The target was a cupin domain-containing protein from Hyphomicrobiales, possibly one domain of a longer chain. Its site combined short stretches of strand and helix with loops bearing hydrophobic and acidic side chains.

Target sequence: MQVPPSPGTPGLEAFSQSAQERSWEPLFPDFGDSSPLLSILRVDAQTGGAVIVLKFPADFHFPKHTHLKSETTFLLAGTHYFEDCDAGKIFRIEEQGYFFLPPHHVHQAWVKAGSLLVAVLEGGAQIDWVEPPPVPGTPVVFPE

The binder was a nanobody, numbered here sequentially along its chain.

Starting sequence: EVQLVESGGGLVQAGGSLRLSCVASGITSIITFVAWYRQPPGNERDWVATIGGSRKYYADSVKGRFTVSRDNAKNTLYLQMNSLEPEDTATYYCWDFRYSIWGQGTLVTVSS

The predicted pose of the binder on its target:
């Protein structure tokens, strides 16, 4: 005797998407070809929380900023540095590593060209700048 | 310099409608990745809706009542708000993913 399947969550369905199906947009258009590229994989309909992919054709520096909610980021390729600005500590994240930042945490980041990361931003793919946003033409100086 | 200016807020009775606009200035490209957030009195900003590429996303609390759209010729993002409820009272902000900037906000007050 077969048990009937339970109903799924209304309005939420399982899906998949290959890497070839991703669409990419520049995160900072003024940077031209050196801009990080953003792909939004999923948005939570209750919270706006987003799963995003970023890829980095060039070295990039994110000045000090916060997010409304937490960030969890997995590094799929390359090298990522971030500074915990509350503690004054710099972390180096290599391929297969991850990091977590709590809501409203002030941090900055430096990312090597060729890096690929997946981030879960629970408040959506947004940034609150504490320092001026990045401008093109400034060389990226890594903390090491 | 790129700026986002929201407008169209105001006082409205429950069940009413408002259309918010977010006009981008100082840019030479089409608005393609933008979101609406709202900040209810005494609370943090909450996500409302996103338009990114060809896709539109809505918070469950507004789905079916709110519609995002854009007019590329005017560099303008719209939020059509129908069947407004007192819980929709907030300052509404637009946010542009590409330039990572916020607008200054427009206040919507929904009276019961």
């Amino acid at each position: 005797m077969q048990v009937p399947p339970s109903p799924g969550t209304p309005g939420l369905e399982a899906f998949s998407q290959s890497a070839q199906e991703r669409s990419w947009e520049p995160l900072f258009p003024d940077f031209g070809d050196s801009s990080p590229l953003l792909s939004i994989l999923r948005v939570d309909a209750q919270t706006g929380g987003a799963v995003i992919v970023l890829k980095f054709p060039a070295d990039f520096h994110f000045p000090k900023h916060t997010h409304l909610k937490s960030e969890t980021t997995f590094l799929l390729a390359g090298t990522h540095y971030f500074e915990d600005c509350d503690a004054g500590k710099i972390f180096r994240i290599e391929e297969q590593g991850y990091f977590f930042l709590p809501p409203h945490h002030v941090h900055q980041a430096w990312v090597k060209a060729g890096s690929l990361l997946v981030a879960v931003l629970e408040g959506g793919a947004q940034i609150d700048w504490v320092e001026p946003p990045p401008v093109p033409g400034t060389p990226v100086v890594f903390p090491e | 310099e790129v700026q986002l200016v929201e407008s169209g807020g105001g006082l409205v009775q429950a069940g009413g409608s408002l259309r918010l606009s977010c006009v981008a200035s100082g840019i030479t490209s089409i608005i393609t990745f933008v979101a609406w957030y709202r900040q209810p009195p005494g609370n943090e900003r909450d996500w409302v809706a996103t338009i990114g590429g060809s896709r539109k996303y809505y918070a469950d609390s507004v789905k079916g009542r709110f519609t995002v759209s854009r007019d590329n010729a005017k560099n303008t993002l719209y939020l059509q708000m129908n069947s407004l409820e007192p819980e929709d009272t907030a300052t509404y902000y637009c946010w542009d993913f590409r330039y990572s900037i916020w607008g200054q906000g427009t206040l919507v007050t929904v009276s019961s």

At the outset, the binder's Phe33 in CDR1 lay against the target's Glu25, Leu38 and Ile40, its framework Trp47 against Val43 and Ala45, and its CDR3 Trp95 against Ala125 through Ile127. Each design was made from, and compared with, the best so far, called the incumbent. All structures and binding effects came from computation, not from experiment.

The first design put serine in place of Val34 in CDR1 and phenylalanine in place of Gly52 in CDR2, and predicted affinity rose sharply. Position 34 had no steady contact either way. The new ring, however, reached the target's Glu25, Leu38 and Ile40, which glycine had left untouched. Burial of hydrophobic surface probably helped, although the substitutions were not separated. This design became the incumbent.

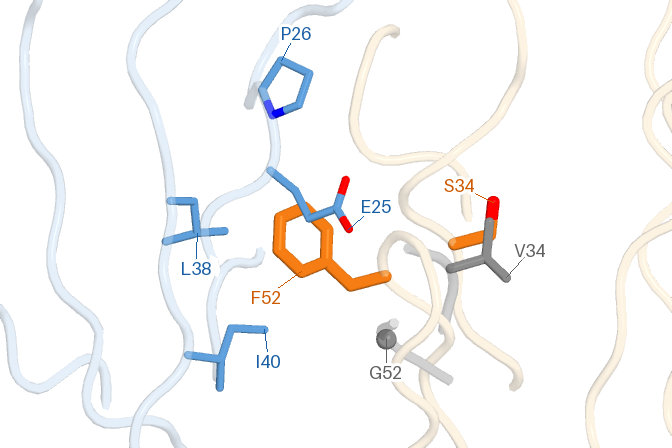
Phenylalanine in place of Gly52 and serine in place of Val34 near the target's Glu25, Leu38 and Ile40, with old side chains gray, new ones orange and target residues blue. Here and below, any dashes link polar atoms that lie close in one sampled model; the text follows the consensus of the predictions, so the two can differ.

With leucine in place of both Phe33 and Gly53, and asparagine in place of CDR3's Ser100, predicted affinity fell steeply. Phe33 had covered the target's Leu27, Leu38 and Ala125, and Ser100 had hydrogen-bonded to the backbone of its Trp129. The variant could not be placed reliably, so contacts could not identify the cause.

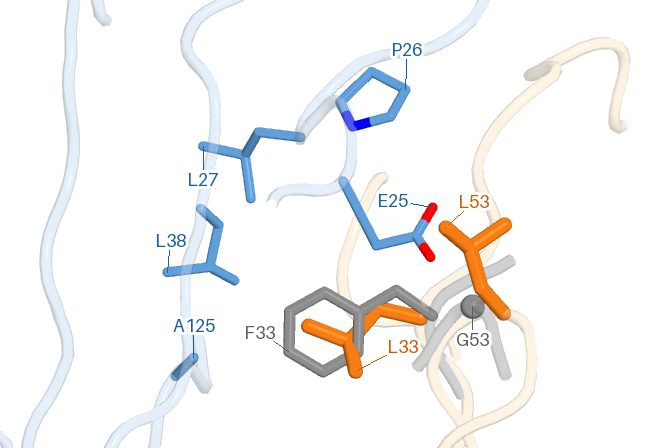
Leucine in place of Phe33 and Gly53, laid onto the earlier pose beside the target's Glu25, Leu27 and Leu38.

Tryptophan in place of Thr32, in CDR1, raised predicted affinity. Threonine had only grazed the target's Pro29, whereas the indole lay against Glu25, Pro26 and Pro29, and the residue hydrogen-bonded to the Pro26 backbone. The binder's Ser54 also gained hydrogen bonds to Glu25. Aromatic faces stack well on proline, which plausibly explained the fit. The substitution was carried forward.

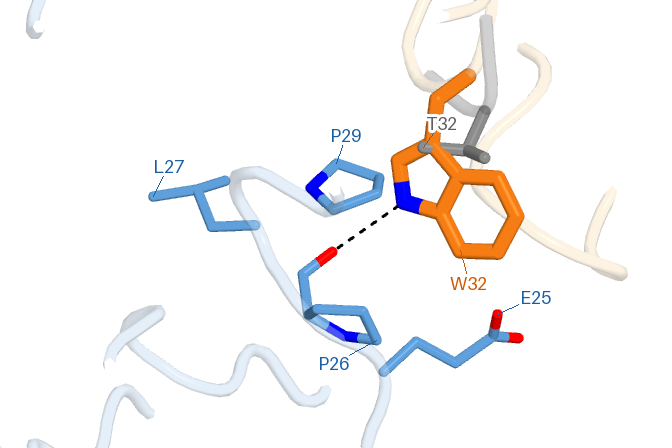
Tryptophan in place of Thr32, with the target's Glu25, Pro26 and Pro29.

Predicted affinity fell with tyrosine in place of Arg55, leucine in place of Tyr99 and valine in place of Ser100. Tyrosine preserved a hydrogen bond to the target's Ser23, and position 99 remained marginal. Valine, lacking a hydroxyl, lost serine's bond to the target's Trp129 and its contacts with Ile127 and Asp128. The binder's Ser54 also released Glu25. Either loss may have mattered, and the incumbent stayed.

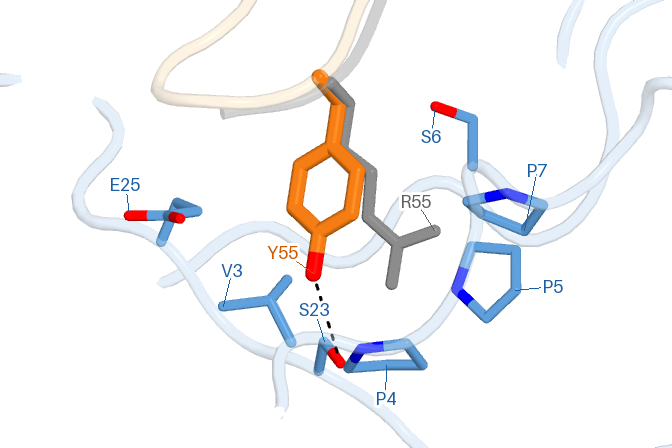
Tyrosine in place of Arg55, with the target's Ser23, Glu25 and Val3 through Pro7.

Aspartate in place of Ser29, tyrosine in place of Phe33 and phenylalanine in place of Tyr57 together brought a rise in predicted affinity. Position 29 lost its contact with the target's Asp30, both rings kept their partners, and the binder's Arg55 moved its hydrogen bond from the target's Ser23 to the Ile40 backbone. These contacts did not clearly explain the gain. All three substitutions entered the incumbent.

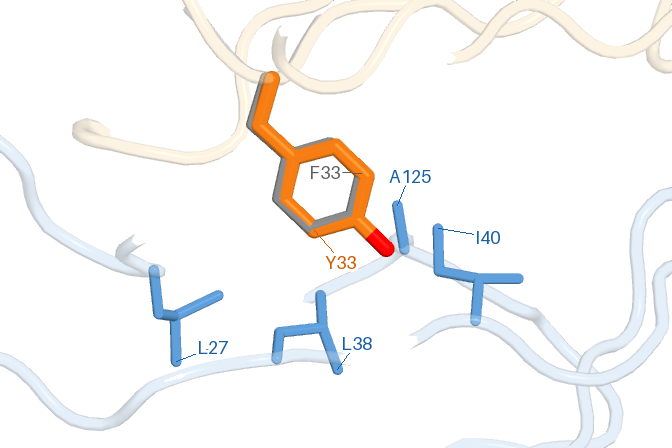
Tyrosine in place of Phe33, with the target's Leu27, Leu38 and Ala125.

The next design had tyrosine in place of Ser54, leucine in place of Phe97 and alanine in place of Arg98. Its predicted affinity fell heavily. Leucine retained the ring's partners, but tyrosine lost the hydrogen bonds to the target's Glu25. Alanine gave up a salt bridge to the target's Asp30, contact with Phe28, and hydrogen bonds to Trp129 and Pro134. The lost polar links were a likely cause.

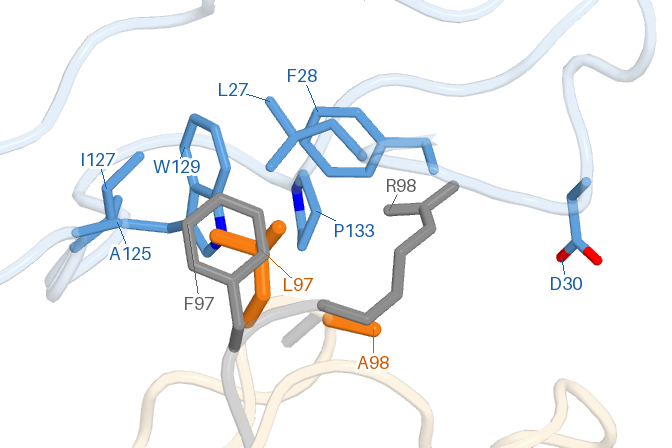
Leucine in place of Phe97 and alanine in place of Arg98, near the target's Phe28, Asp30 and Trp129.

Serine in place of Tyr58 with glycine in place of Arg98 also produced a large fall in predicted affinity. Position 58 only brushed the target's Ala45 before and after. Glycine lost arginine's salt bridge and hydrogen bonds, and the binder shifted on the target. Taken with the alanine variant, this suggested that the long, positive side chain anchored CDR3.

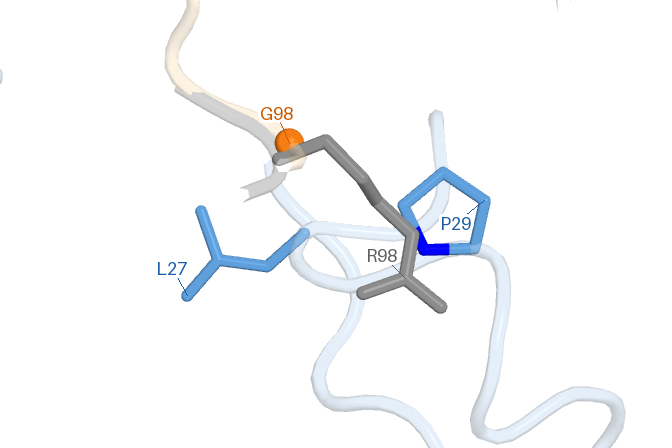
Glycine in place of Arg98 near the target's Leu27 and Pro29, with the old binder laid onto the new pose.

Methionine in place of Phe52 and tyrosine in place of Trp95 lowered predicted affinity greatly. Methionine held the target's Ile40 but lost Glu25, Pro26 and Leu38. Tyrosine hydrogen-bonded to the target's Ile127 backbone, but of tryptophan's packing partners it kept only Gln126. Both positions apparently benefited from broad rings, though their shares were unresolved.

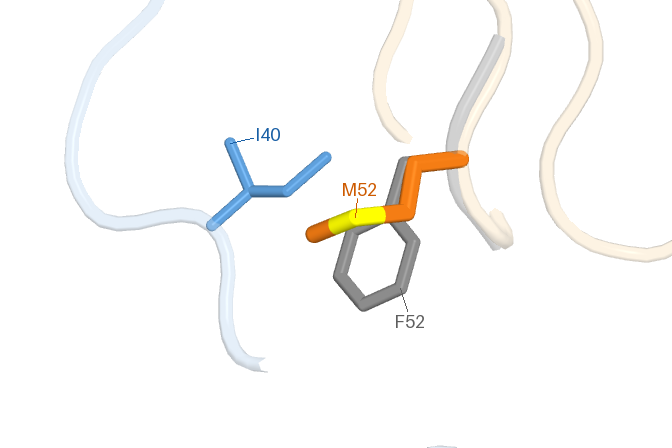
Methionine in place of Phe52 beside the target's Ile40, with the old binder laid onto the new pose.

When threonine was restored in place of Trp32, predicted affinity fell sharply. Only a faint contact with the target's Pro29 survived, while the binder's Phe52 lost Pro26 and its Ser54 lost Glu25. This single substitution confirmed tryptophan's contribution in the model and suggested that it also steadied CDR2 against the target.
════════════════════
= PROBLEM STATEMENT =
When the string "suggested" appears in a line of the records above, that line is to be copied.

= RESULT FOR THIS TASK =
Serine in place of Tyr58 with glycine in place of Arg98 also produced a large fall in predicted affinity. Position 58 only brushed the target's Ala45 before and after. Glycine lost arginine's salt bridge and hydrogen bonds, and the binder shifted on the target. Taken with the alanine variant, this suggested that the long, positive side chain anchored CDR3.
When threonine was restored in place of Trp32, predicted affinity fell sharply. Only a faint contact with the target's Pro29 survived, while the binder's Phe52 lost Pro26 and its Ser54 lost Glu25. This single substitution confirmed tryptophan's contribution in the model and suggested that it also steadied CDR2 against the target.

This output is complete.